We report the 12-lead ECG morphology of left posterior fascicular ventricular tachycardia (LPF-VT) and the relationship between His-ventricular (HV) interval and site of origin in LPF-VT.
We studied 41 patients who underwent successful catheter ablation of LPF-VT with HV interval >0 ms (n=8; proximal-LPF group), HV interval 0 to -15 ms (n=15; middle-LPF group), and HV interval <-15 ms (n=18; distal-LPF group). The earliest mapped presystolic potential (PP)-QRS interval was 34.1±4.2, 24.5±3.2, and 19.4±2.8 ms in proximal-, middle-, and distal-LPF groups. The earliest PP ratio (PP-QRS interval during VT/HV interval during sinus rhythm) was 0.59±0.05, 0.45±0.07, and 0.31±0.05 in the proximal-, middle-, and distal-LPF groups. There were statistically significant differences between the 3 groups in earliest PP ratio, and there was close correlation between the HV interval during LPF-VT and earliest PP ratio. The QRS duration in the proximal-LPF group (114±6 ms) was significantly narrower compared with the middle-LPF group (128±5 ms) and distal-LPF group (140±6 ms). In leads I and V6, the ratio of R/S tended to be greater in the proximal-LPF group compared with the other 2 groups. QRS duration, the ratio of R/S in leads V6, and lead I could predict a proximal or distal origin site of LPF-VT with high sensitivity and specificity.

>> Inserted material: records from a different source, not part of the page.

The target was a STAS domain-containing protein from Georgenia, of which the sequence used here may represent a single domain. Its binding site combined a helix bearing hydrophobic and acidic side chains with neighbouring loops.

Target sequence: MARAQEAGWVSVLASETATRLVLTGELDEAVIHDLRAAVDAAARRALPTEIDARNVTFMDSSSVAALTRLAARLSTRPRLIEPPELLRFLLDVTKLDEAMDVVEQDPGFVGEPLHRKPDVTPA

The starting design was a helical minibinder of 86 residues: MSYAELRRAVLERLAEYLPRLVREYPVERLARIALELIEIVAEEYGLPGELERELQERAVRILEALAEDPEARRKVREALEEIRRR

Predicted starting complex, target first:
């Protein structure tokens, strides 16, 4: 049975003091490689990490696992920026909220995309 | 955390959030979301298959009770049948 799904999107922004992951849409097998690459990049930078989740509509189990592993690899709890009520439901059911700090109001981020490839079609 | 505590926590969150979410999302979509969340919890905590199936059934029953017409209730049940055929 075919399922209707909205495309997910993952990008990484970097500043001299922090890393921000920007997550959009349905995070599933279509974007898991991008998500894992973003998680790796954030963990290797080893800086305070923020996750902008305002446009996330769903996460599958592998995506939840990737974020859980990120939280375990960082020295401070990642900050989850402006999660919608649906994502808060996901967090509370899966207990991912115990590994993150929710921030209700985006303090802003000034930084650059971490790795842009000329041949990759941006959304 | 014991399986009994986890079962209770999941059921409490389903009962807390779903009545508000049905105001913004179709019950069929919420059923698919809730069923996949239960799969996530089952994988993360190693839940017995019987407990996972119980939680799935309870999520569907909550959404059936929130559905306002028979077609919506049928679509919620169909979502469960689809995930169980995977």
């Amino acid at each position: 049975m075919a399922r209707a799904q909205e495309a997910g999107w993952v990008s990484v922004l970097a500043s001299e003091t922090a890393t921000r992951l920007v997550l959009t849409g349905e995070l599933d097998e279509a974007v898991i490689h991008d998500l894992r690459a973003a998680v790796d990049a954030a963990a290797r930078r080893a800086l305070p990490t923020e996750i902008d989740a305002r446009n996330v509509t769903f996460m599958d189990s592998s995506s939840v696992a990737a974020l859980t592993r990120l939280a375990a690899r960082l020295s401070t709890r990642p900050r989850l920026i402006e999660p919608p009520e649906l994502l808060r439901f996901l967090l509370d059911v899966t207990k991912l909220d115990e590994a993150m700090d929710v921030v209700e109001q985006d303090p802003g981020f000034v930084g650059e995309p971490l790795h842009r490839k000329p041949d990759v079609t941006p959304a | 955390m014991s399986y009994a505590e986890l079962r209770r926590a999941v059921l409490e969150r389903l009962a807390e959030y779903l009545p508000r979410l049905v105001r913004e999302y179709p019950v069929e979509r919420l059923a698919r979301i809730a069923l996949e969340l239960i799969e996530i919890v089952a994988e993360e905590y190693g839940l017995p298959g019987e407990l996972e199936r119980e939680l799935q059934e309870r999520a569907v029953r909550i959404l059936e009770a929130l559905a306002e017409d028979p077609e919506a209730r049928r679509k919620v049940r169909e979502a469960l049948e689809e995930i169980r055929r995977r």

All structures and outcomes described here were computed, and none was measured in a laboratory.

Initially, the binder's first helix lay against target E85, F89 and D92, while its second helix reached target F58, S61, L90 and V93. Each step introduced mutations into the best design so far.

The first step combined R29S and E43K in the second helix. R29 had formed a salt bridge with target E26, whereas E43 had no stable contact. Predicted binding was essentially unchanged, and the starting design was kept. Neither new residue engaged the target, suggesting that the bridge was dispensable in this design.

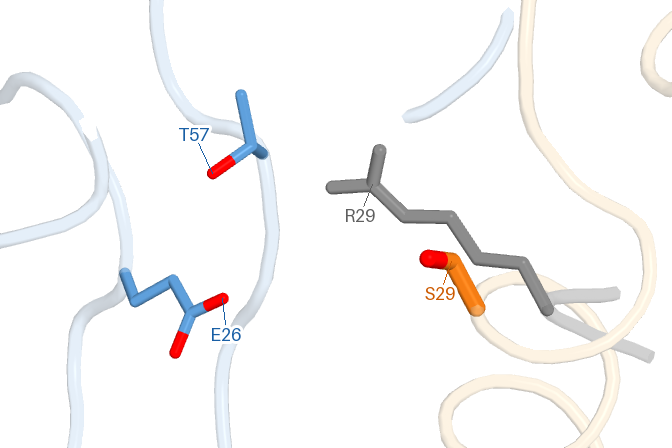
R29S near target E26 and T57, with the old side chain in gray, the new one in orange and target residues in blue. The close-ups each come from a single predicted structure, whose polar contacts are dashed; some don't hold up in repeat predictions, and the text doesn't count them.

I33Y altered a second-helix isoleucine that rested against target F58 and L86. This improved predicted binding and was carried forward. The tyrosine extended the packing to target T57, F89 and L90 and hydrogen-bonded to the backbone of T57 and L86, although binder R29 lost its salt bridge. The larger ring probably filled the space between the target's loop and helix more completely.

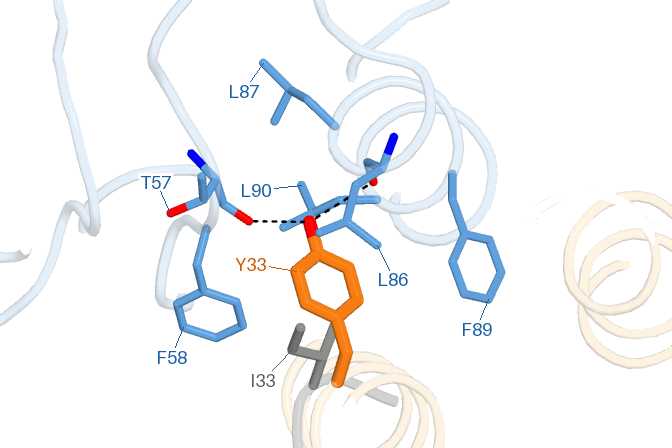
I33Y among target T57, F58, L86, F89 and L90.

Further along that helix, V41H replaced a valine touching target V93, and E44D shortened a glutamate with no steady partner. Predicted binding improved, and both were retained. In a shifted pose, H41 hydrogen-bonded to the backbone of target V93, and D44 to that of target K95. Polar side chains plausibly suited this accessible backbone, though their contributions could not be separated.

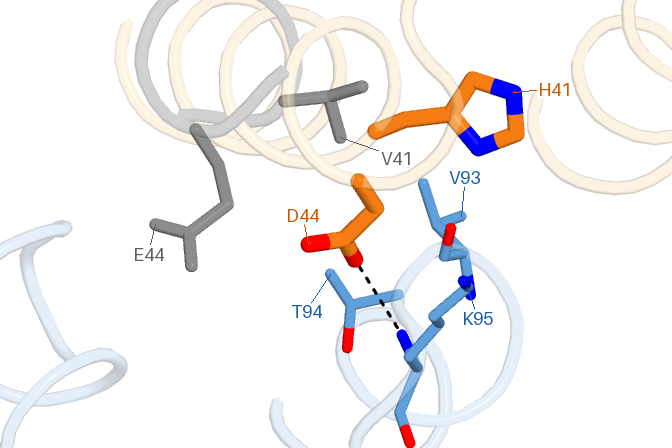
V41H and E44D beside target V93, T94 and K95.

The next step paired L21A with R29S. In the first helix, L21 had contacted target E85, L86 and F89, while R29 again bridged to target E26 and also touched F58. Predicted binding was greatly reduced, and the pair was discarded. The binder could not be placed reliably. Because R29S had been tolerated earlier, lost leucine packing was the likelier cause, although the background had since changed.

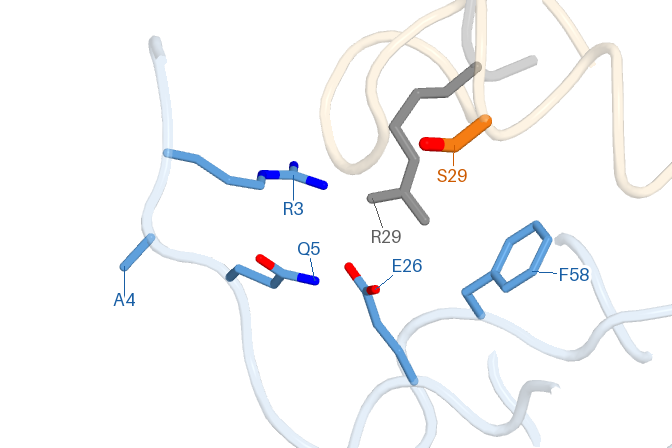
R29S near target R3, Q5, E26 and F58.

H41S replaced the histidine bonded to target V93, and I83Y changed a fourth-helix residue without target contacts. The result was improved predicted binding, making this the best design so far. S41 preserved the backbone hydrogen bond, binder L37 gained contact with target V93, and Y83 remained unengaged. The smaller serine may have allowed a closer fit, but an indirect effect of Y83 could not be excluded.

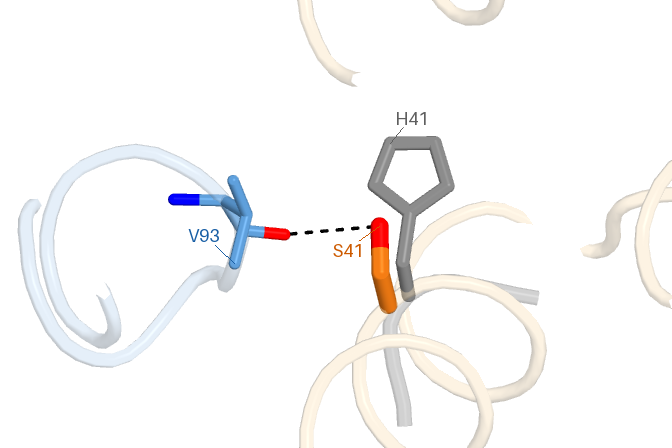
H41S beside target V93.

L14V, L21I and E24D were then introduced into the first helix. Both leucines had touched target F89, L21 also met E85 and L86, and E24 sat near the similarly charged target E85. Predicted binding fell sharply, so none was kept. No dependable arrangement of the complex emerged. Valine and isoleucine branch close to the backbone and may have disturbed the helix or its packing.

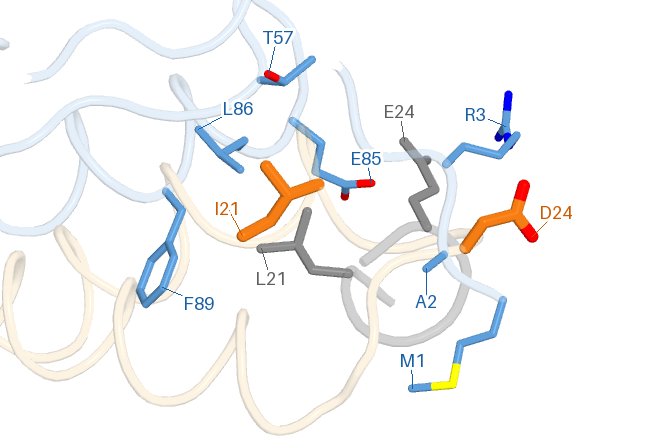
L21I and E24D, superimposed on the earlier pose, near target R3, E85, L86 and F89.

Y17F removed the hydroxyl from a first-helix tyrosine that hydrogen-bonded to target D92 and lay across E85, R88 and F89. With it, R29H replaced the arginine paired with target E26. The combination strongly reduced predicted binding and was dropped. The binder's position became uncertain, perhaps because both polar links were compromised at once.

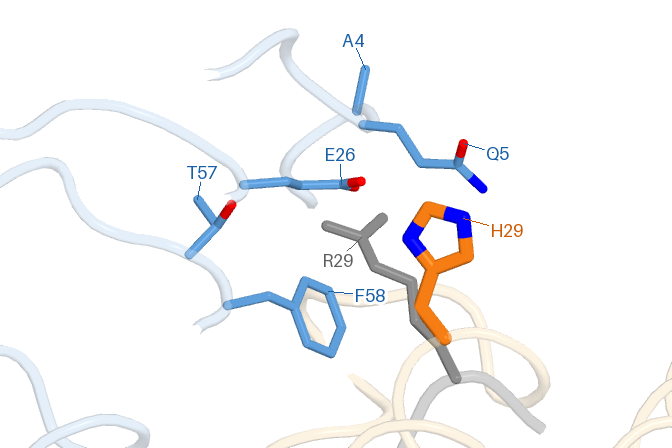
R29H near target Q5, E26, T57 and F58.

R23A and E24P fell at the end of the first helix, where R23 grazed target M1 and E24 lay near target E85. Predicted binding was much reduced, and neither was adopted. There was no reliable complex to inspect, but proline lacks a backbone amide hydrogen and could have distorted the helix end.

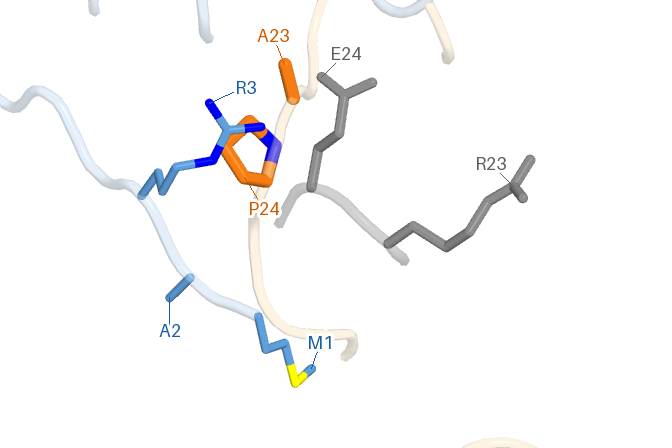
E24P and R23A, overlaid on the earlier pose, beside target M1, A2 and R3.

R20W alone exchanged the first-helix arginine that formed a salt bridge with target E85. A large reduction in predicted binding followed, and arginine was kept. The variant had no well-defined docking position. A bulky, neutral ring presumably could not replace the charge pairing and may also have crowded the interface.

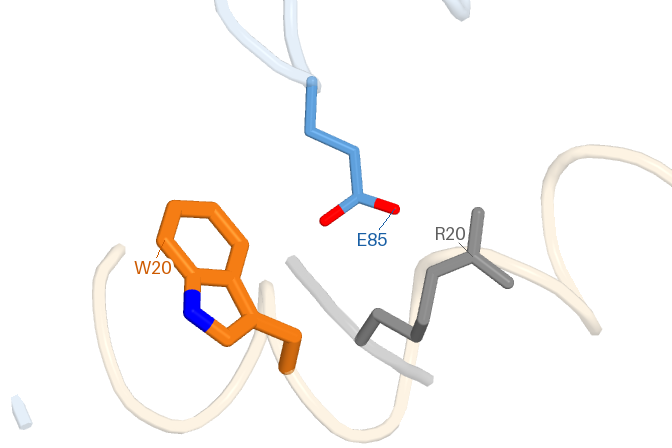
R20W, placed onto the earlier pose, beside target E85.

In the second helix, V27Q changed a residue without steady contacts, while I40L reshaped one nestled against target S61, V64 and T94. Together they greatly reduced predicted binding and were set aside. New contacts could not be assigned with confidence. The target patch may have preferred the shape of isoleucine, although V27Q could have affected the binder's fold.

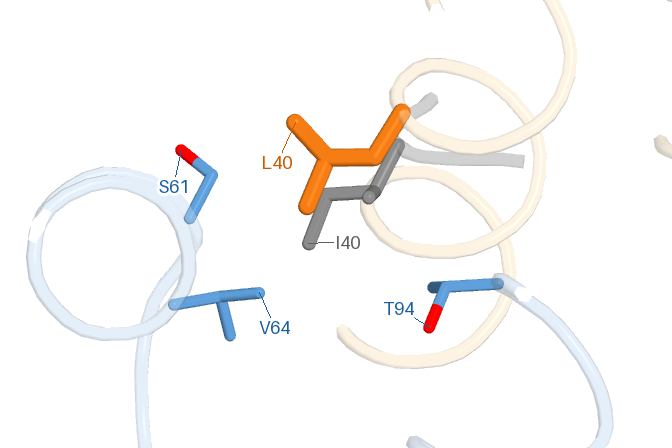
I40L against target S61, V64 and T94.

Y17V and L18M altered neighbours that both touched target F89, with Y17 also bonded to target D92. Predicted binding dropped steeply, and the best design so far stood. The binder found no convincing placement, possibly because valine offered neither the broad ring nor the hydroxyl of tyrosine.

The HV interval and 12-lead ECG morphology of LPF-VT may help predict the successful site of origin and prove useful in guiding an effective ablation strategy.
我们报告左后分支性室性心动过速(LPF-VT)的12导联心电图形态以及希氏束-心室(HV)间期与LPF-VT起源部位之间的关系。
我们研究了41例成功接受LPF-VT导管消融的患者,其中HV间期>0 ms的患者8例(近端LPF组),HV间期为0至 -15 ms的患者15例(中间LPF组),HV间期<-15 ms的患者18例(远端LPF组)。在近端、中间和远端LPF组中,最早标测到的收缩前期电位(PP)-QRS间期分别为34.1±4.2、24.5±3.2和19.4±2.8 ms。在近端、中间和远端LPF组中,最早的PP比值(VT期间的PP-QRS间期/窦性心律期间的HV间期)分别为0.59±0.05、0.45±0.07和0.31±0.05。三组之间最早的PP比值存在统计学显著差异,并且LPF-VT期间的HV间期与最早的PP比值之间存在密切相关性。近端LPF组的QRS时限(114±6 ms)明显窄于中间LPF组(128±5 ms)和远端LPF组(140±6 ms)。在I导联和V6导联中,近端LPF组的R/S比值往往高于其他两组。QRS时限、V6导联和I导联中的R/S比值能够以高敏感性和特异性预测LPF-VT的近端或远端起源部位。
LPF-VT的HV间期和12导联心电图形态可能有助于预测起源部位,并在指导有效的消融策略方面具有实用价值。